Anne Barron’s study is based on a purpose-collected corpus, the Lueneburg Direction-Giving (LuDiG) corpus, and investigates responses to thanks in Ireland, England and Canada. Her study shows that, whereas strong similarities exist between the investigated varieties, in particular the strong use of minimizing the favour strategies, there are also considerable variety-preferential differences in the use of the respective strategies, which are conditioned by different face needs of the speakers of the respective varieties.

Klaus P. Schneider’s paper provides an exploratory study of meta-illocutionary expressions on the basis of apologies and asks when, how and why they are used. Using both ICE-Ireland and SPICE-Ireland, their frequencies and distribution are shown, and the conceptualisations underlying these speech acts are demonstrated.

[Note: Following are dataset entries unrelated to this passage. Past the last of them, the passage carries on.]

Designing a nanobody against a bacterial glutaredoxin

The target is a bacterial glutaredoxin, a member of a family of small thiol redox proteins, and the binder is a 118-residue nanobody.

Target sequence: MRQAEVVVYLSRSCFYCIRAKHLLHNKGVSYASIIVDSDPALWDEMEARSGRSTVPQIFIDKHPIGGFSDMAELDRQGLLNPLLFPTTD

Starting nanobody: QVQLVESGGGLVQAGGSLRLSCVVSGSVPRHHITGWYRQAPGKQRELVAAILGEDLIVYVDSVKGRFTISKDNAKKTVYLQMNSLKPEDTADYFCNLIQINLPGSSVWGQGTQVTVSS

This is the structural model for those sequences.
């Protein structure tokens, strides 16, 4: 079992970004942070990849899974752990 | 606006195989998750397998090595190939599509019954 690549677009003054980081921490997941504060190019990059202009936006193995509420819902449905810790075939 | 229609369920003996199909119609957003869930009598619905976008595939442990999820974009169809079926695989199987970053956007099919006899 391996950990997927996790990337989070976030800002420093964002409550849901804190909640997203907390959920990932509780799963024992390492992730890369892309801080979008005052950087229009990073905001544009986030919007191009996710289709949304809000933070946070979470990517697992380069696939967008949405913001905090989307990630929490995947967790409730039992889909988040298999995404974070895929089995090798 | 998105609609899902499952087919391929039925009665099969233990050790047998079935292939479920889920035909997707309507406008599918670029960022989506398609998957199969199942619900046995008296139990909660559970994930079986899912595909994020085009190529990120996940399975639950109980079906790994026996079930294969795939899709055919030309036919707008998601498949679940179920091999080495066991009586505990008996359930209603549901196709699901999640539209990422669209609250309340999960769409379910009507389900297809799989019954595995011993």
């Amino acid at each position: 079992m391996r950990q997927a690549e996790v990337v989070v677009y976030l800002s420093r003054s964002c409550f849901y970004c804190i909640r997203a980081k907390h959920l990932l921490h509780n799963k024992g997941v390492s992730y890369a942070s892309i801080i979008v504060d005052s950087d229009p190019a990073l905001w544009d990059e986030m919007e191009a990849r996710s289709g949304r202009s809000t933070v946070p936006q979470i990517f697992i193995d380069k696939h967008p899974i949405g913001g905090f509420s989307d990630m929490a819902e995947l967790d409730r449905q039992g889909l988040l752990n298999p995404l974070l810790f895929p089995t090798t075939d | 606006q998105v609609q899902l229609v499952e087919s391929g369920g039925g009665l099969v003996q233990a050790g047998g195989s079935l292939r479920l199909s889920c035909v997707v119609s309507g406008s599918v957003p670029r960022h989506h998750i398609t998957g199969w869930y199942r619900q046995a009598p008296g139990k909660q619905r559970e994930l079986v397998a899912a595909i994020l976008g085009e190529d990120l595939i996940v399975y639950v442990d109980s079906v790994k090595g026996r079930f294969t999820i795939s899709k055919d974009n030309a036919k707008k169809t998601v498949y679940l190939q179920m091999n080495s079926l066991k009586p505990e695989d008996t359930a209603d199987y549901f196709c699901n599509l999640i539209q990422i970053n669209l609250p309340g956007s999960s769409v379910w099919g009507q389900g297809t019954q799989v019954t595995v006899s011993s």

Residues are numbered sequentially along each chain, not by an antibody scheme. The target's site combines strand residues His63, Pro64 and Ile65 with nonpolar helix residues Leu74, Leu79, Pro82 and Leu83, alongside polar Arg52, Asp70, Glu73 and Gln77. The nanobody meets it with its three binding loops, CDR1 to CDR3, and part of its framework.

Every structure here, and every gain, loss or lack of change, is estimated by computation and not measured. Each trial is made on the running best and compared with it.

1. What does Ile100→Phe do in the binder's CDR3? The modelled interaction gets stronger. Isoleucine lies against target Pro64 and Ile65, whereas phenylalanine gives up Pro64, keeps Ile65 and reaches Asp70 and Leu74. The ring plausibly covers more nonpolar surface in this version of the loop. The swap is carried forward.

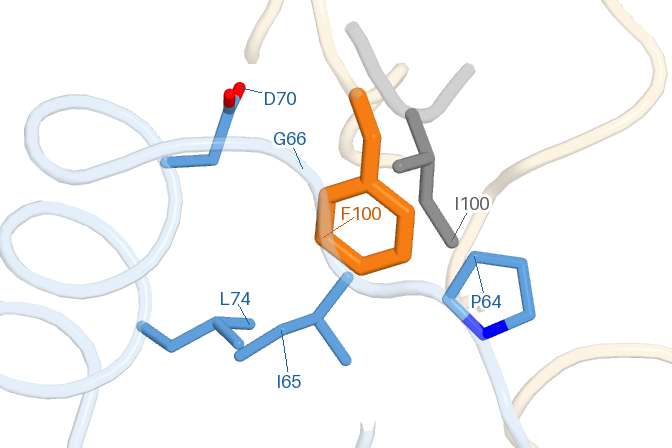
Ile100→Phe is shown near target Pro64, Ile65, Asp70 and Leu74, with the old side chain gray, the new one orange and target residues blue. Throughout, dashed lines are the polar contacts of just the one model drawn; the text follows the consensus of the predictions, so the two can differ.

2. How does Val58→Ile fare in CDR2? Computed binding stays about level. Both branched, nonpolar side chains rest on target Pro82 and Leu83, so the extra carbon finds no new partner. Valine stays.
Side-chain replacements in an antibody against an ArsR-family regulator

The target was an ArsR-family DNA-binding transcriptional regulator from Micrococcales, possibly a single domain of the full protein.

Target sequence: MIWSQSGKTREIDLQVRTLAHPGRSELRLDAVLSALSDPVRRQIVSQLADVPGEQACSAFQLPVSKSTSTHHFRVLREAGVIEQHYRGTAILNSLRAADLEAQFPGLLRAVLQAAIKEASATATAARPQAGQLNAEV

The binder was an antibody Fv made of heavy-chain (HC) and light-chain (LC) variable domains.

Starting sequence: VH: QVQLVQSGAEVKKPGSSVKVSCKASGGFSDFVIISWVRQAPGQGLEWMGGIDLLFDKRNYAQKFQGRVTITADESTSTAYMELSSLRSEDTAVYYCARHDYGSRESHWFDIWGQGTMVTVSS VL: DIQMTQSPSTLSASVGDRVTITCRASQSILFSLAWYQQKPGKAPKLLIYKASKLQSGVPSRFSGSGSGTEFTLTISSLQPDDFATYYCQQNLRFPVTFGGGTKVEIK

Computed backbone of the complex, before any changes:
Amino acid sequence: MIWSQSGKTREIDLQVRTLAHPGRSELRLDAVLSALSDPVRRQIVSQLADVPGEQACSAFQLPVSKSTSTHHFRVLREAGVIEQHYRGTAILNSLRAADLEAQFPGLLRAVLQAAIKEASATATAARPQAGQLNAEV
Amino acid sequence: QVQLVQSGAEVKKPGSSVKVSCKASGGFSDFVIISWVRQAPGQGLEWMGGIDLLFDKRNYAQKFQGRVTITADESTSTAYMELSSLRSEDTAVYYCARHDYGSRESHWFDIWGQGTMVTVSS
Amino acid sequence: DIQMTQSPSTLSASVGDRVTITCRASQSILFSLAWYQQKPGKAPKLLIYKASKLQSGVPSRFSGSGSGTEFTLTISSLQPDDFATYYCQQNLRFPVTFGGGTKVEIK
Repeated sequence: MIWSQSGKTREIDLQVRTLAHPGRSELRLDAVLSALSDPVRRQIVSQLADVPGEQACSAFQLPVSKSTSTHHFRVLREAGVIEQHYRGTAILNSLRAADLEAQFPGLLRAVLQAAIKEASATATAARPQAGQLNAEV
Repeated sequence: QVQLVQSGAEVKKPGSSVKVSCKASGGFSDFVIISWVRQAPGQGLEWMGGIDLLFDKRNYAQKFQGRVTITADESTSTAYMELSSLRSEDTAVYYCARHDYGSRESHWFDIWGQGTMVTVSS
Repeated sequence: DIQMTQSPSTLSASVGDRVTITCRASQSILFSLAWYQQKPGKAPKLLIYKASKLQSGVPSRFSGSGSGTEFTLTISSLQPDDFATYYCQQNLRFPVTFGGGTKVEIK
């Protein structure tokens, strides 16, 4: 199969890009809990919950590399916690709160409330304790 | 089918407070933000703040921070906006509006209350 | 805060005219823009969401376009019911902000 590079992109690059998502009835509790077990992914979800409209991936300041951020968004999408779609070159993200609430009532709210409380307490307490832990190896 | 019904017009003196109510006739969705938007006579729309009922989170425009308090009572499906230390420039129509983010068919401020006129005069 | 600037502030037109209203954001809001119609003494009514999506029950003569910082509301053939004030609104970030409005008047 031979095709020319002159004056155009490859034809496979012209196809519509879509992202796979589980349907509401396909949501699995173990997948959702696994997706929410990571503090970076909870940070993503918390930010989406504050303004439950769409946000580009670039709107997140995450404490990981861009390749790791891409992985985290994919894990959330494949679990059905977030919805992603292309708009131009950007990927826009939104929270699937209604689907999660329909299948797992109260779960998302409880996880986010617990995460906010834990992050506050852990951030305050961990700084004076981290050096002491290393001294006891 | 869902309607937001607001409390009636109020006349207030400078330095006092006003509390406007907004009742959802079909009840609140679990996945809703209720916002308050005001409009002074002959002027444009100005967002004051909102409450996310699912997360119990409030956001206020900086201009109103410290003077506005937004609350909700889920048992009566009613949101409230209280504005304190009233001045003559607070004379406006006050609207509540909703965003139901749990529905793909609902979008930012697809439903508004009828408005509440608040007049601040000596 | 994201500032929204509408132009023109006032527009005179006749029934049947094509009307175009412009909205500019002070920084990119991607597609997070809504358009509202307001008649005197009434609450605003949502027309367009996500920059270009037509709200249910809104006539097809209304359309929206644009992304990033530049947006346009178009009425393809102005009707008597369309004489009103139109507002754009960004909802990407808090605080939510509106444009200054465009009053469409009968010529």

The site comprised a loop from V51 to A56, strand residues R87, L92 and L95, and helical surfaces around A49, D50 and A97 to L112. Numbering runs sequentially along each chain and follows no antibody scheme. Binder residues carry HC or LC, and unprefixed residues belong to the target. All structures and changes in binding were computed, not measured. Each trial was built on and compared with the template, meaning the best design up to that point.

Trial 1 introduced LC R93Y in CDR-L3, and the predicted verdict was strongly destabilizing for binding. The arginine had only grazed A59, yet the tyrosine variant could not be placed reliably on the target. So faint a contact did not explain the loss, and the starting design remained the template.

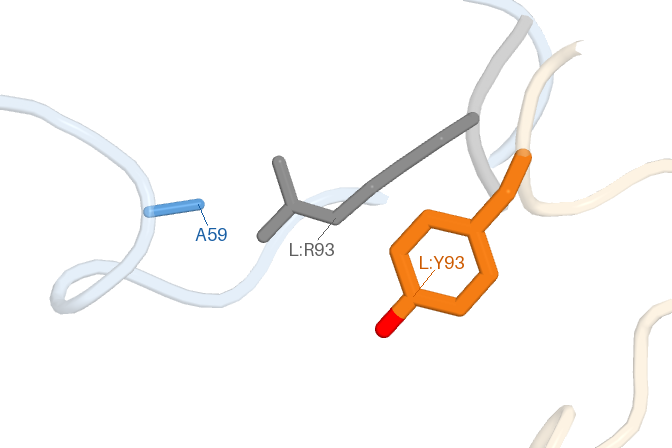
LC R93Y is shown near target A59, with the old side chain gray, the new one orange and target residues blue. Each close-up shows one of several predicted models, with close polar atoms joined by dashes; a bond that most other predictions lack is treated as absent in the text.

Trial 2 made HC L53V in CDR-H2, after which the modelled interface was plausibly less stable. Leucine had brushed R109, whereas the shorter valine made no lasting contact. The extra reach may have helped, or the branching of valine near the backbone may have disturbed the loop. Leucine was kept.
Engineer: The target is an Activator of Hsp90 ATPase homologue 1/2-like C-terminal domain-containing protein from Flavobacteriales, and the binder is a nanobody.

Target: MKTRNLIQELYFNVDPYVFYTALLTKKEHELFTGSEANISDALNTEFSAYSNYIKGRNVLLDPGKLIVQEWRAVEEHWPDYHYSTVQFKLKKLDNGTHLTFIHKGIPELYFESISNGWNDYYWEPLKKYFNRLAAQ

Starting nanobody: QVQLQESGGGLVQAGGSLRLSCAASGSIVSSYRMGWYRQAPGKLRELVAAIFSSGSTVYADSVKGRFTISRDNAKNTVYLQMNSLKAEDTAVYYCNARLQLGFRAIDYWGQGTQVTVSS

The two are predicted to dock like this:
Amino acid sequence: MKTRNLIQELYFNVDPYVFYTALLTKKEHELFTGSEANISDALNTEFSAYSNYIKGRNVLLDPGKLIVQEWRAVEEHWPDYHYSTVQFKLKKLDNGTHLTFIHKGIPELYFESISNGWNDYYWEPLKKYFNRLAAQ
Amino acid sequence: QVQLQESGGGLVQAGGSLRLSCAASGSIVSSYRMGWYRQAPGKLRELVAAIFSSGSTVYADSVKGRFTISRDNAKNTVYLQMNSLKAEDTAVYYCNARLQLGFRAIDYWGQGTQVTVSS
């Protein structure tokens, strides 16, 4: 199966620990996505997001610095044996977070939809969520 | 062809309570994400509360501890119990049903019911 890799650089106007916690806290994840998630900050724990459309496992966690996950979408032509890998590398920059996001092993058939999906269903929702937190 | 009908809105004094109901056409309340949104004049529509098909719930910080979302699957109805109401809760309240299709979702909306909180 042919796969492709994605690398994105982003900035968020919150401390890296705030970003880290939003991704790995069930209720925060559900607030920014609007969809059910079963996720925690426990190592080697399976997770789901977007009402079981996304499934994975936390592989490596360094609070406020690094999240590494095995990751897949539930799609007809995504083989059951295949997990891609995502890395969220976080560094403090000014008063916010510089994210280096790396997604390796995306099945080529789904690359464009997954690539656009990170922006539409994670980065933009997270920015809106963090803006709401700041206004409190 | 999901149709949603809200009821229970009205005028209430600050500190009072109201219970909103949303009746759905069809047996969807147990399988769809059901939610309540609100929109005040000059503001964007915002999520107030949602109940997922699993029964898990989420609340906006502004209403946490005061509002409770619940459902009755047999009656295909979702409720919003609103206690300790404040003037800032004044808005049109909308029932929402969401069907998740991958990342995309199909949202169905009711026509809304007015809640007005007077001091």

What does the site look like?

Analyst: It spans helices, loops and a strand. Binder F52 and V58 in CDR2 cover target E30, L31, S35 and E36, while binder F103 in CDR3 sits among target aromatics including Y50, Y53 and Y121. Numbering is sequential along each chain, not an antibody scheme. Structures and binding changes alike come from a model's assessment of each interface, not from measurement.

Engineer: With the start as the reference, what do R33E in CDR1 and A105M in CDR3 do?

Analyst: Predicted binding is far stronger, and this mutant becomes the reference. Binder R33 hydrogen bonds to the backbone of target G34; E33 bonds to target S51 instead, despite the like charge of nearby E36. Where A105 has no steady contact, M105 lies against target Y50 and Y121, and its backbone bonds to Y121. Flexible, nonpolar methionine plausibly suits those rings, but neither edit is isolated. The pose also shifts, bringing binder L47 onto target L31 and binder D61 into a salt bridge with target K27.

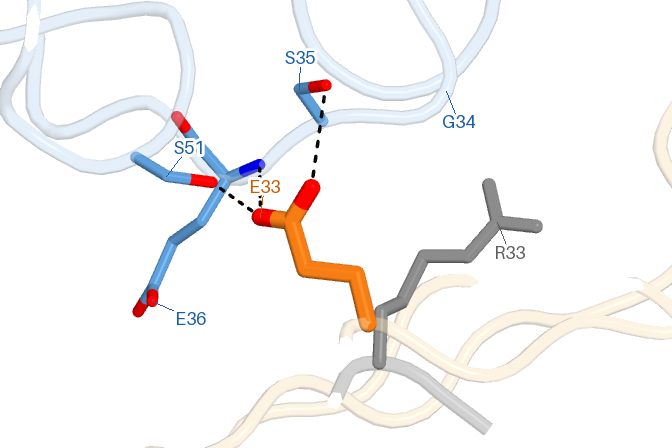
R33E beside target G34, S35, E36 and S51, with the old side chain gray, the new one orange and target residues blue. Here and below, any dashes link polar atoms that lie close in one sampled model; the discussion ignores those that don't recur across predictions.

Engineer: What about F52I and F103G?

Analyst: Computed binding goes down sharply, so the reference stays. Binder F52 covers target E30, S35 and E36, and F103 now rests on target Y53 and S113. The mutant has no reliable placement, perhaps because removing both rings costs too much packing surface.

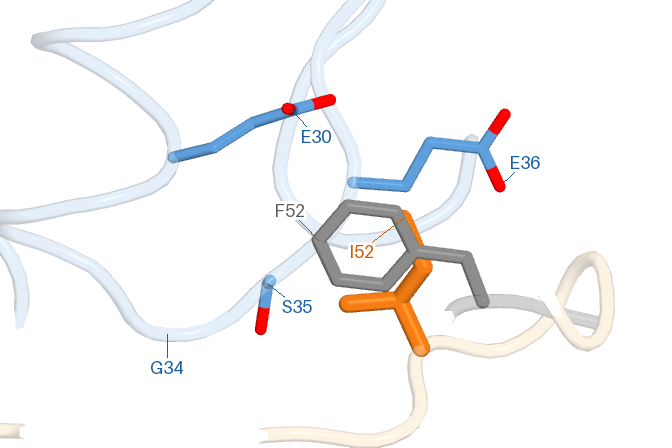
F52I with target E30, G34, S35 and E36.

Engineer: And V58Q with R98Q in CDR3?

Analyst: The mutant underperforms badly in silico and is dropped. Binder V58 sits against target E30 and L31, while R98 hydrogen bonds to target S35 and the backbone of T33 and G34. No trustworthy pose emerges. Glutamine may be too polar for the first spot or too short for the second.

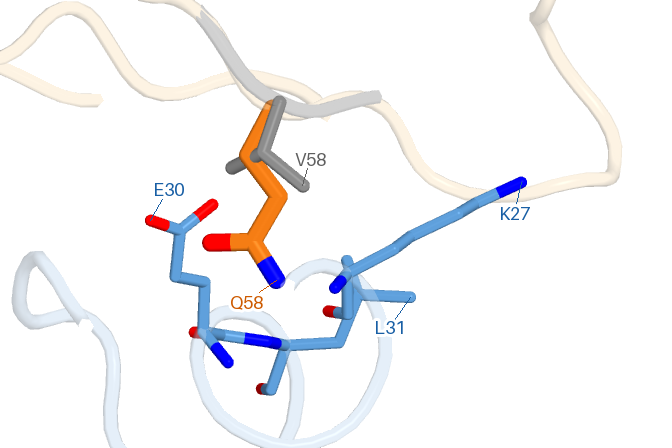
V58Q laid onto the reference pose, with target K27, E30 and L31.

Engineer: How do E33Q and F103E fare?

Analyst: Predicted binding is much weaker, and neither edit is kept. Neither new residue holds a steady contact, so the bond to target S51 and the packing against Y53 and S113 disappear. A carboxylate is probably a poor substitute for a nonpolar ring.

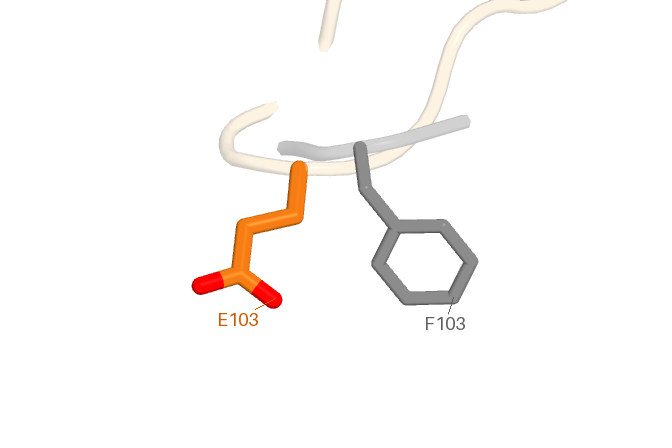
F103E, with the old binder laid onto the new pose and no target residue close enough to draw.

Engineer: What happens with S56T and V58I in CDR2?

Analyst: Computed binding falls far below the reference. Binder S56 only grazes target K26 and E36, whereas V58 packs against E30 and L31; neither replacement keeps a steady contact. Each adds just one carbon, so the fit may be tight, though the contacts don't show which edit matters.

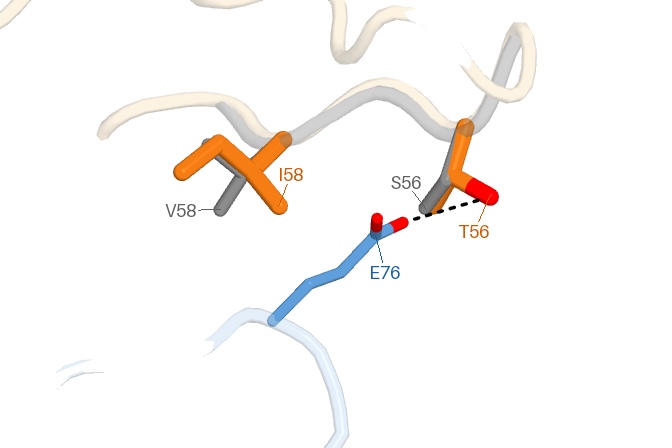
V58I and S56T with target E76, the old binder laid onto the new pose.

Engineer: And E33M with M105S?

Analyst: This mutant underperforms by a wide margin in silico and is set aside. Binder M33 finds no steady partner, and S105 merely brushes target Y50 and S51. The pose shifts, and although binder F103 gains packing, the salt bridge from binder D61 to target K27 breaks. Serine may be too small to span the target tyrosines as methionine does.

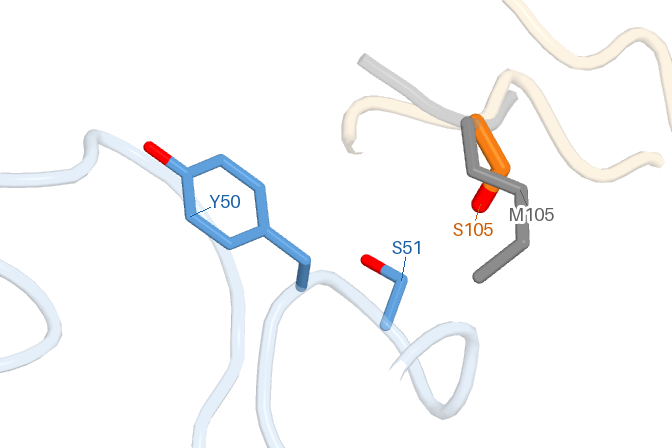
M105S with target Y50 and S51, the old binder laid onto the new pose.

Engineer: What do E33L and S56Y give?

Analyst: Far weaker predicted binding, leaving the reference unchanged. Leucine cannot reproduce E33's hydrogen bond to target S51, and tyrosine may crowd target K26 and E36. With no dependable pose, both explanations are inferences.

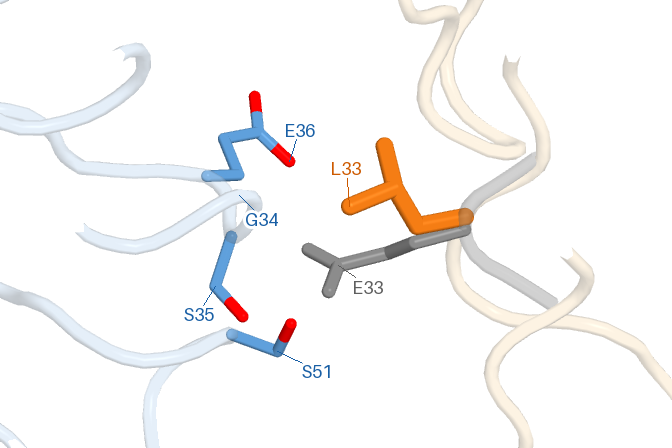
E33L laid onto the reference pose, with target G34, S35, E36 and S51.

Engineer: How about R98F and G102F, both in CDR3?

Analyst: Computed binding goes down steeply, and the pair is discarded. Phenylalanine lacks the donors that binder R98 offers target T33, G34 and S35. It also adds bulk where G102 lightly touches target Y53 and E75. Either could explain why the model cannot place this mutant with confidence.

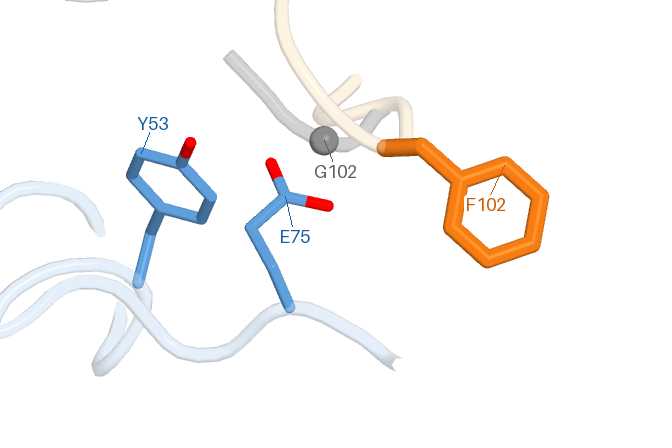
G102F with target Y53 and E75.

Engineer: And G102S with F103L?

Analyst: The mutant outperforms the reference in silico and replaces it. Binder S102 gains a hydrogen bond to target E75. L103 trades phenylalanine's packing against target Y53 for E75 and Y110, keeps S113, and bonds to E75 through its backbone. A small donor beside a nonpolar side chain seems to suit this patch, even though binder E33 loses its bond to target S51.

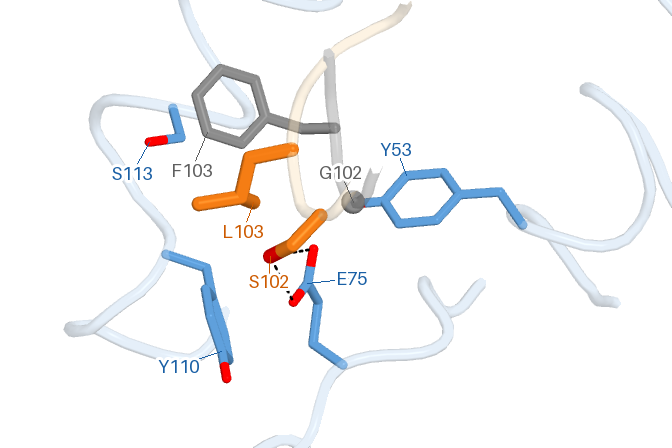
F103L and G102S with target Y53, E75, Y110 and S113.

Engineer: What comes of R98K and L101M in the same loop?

Patricia Ronan’s study analyzes the use of directive speech acts in SPICE Ireland, employing scales of imposition which rely on categories introduced by Blum-Kulka et al., (1989) and modified by Leech (2014). She finds that in the investigated data non-impositive strategies are favoured in public discourse, where preserving the interlocutor’s face is important. In private, and particular in intimate, discourse, however, impositive strategies are frequently used.

The papers in the current volume thus open new perspectives on cross-varietal, on theoretical and on methodological approaches. The studies are based on contributions to a workshop on Irish English Corpus Pragmatics, held in Dortmund in Spring 2019.